Mang Sadeli dan Uha pun ngobrol ngaler ngidul di ruang tengah sembari menikmati bubuy sampeu dan kopi hitam cap liong.

"Tah geura Jang Uha, bibi mah punya pisang Raja cere. Asak na tangkal," tiba-tiba bi Isah datang dari arah dapur dengan membawa sesikat pisang raja yang sudah matang.

"Jadi bagaimana, apakah malam ini jadi ngabuwu sama mancing di sungai cinyunjung?" tanya Bi isah yang ditujukan kepada suaminya.

"Jadilah bi," Uha yang menjawab sembari ngaregot* air kopi.

"Ya mudah-mudahan saja hujanya reda sebelum isya." Timpal Mang Sadeli.

"Pokoknya kalau sampai tangkapannya banyak, aku mau ngasih emak."

"Sok teh teuing," mang Sadeli menandaskan kopinya.

Sebakda isya, setelah shalat bertiga di rumah, Mang Uha dan Mang Sadeli pun turun dari rumah. Mengambil buwu dan pancingan yang mereka simpan di babancik.

"Nanti pintunya jangan ditulak, Nyi," pinta Mang Sadeli kepada istrinya, "sepertinya kita pulang tengah malam.

"Iya. Jangan terlalu larut malam kalau bisa."

"Kenapa emangnya?"

"Takut, sendirian di rumah."

"Lah, borangan-borangan teuing ari jadi jalema. Tolong ambilkan obornya, Nyi."

Isah menyodorkan obor yang terbuat dari batang bambu yang diisi minyak tanah dan ditutupi dengan sabut kelapa di atasnya. "Hati-hati kang."

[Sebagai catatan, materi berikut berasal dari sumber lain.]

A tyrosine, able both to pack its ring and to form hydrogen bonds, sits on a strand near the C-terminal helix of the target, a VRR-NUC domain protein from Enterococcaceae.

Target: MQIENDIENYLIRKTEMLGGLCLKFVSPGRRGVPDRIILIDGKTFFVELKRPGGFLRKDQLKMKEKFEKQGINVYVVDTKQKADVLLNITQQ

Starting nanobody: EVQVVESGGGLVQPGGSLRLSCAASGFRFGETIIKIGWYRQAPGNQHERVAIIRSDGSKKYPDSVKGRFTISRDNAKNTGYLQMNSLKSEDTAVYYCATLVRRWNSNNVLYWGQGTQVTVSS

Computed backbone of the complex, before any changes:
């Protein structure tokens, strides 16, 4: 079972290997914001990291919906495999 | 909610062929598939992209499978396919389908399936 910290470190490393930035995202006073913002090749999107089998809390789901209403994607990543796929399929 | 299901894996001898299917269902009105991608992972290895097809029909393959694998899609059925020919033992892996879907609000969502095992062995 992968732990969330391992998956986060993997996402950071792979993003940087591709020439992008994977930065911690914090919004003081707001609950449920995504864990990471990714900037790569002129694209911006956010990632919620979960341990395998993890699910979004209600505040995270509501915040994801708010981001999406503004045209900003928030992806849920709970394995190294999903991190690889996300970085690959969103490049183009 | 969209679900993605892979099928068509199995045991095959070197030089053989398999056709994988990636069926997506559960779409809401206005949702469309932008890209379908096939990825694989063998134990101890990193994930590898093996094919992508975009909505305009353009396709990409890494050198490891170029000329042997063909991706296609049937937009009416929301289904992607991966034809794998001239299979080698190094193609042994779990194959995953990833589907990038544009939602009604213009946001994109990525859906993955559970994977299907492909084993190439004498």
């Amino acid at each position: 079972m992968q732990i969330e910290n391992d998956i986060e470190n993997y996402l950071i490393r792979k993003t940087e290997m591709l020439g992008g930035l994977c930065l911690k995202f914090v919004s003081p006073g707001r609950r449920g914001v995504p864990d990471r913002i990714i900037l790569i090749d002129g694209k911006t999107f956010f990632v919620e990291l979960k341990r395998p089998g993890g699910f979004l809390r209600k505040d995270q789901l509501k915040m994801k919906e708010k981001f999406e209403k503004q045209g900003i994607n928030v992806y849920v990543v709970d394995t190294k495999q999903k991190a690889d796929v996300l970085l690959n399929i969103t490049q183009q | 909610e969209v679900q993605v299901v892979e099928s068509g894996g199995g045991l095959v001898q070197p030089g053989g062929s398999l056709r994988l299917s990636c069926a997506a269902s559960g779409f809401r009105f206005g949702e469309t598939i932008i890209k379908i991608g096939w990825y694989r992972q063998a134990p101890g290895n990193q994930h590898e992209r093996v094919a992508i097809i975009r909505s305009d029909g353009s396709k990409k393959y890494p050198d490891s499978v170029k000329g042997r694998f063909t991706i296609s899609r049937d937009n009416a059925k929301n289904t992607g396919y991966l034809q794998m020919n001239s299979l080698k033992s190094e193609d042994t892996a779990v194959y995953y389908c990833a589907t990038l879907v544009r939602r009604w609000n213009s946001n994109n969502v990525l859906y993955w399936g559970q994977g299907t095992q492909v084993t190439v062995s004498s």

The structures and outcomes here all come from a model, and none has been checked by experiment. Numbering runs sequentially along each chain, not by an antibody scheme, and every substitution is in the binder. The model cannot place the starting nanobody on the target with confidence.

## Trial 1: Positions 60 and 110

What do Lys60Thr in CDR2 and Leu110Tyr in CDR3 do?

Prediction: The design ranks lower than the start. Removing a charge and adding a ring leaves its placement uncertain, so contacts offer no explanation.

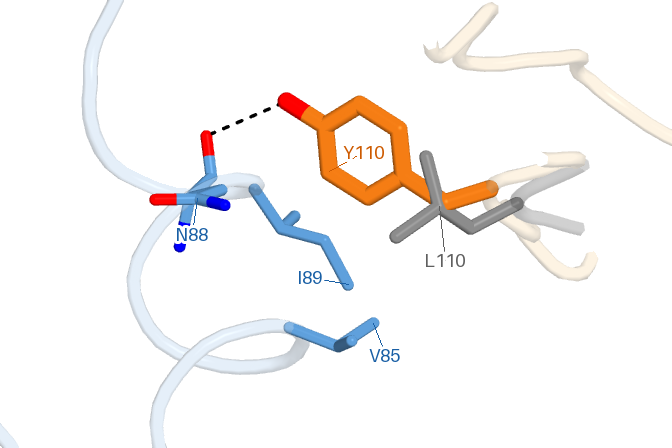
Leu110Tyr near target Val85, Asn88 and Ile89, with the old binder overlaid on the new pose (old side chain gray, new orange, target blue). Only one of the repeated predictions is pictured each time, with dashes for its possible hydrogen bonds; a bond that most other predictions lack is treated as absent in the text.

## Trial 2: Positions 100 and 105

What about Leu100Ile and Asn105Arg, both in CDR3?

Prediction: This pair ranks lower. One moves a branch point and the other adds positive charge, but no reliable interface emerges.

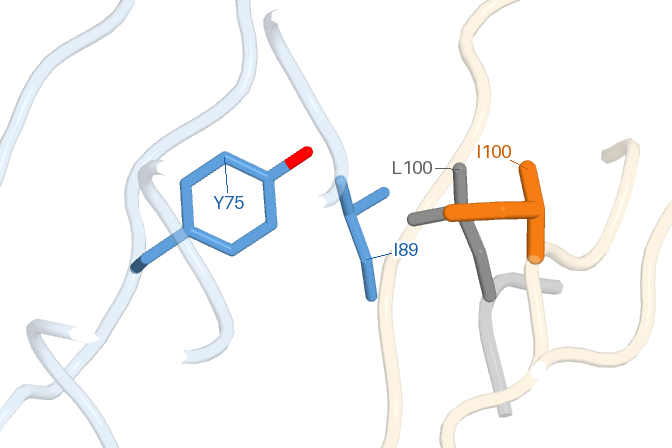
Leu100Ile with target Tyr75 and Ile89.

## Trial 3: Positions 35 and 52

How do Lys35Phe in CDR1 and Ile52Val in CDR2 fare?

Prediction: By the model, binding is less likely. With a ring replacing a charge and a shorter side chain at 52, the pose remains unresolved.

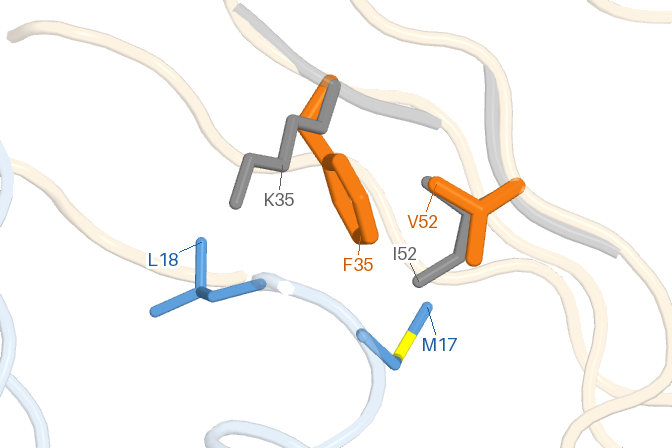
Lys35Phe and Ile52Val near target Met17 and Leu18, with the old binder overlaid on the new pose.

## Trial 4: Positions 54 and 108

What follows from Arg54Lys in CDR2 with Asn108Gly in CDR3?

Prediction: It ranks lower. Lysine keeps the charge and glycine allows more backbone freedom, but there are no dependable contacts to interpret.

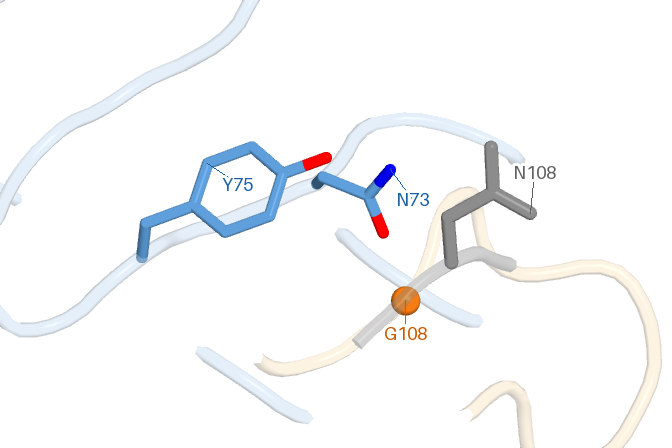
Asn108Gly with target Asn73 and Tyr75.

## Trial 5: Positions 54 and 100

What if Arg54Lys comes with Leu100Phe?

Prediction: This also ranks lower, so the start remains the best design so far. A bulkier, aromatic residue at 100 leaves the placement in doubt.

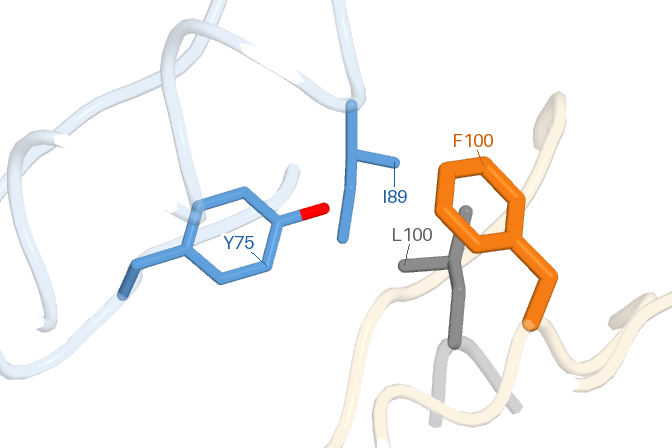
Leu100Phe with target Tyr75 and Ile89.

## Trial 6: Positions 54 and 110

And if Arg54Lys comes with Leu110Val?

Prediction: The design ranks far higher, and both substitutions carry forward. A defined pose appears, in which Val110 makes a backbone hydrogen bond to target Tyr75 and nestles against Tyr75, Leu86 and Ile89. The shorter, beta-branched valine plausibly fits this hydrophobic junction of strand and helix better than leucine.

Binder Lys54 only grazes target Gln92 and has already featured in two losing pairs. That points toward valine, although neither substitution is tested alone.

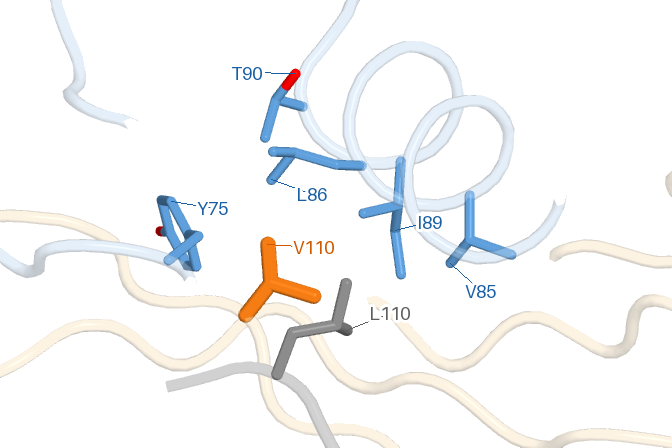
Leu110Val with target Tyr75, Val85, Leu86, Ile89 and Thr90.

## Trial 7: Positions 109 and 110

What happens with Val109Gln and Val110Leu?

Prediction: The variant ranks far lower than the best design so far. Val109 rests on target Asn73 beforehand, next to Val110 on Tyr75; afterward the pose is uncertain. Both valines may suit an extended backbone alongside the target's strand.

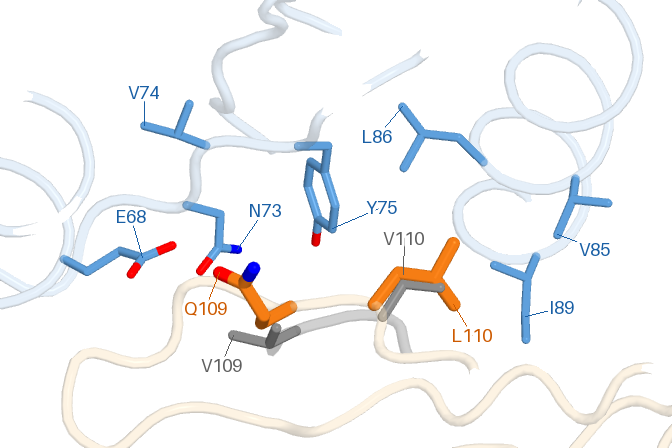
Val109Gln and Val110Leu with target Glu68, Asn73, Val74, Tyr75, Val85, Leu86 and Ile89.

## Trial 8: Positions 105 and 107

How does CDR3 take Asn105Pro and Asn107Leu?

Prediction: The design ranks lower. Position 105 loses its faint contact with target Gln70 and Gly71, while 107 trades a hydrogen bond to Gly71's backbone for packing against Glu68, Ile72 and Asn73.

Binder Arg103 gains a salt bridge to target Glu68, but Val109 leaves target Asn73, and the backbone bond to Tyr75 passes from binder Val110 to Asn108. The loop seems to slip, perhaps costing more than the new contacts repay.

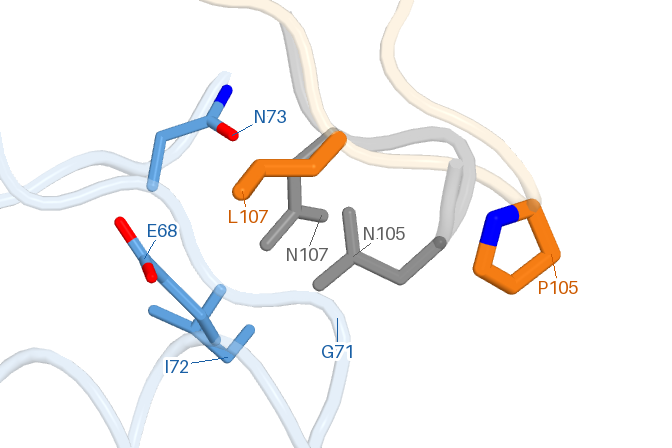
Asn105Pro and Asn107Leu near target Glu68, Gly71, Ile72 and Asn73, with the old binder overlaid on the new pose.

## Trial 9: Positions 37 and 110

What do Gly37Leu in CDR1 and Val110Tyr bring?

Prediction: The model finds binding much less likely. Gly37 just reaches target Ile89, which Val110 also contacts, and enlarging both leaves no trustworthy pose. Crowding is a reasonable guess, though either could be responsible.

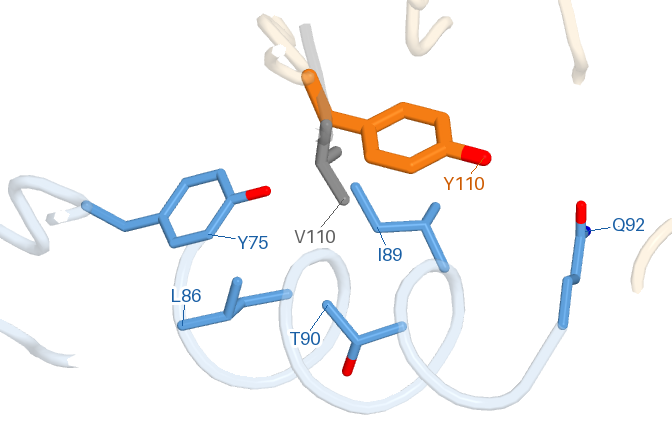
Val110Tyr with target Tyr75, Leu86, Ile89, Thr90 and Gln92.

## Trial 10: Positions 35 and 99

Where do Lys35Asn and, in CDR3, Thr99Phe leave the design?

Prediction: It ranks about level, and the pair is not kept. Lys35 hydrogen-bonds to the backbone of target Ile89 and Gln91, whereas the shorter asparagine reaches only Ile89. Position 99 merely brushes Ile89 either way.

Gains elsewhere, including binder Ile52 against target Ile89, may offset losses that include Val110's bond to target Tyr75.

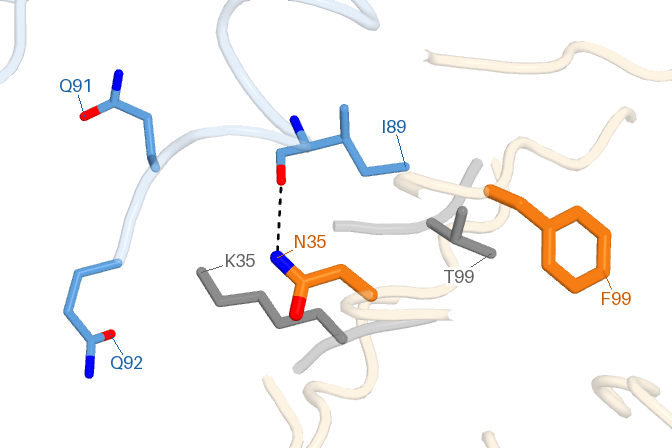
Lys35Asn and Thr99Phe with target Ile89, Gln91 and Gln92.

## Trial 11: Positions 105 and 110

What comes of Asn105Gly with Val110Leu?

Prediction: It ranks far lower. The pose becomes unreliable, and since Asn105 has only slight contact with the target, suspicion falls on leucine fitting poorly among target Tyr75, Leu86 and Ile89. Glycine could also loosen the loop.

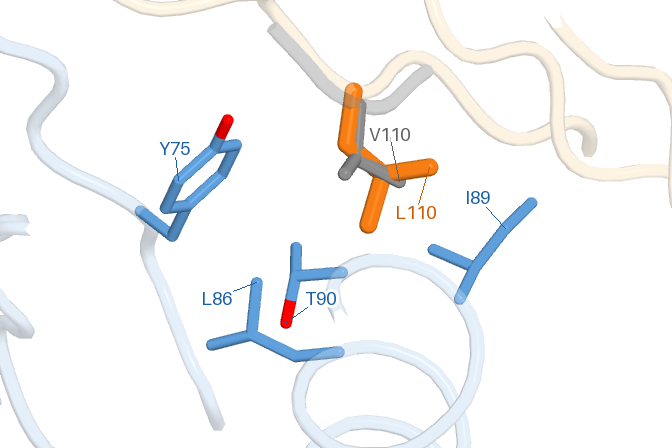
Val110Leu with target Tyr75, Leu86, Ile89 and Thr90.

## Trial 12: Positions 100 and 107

Mang Sadeli menyulut obor dengan paneker. Bring Mang Sadeli dan Uha menyusuri pematang sawah. Langit masih hitam oleh mendung sehingga tak tampak Kerlip bintang dan bulan. Suara arus air sungai Cinyunjung terdengar jelas dari jarak belasan meter.

"Kayaknya sih sungai meluap ya Mang Sadeli" ujar Uha.

"Sudah pasti. Tiap hujan Cinyunjung selalu caah."

Beberapa menit kemudian mereka berbelok ke arah jalan kecil menuju sungai. Benar apa yang mereka kira sebelumnya, air sungai meluap, bahkan sampai ke pematang sawah yang letaknya tepat di bibir sungai. Tapi....ada sesuatu yang menarik perhatian mereka berdua.

"Mang Sadeli, kok sepertinya ada lilin yang hanyut di hilir."

"Mana?" Tanya Mang Sadeli sembari memicingkan matanya. Ingin menegaskan apa yang dikatakan Uha. Tatapan matanya mengikuti arah telunjuk keponakannya. "Betul apa yang kamu bilang. Itu kayaknya lilin."

"Yuk kita lihat."

Didorong oleh rasa penasaran, mereka pun melangkah ke arah hilir hingga cahaya kerlip lilin yang ngangkleung di sungai pun tampak semakin jelas. "Bener, sebatang lilin...tapi....seperti ada bungkusan panjang."

"Wah, apa isinya ya. Coba mendekat. Hati-hati, pegaang akar pohon Kiara, jangan sampai kamu terbawa arus air.

"Pantas saja bungkusan itu tak ikut hanyut. Rupanya tersangkut di akar kiara."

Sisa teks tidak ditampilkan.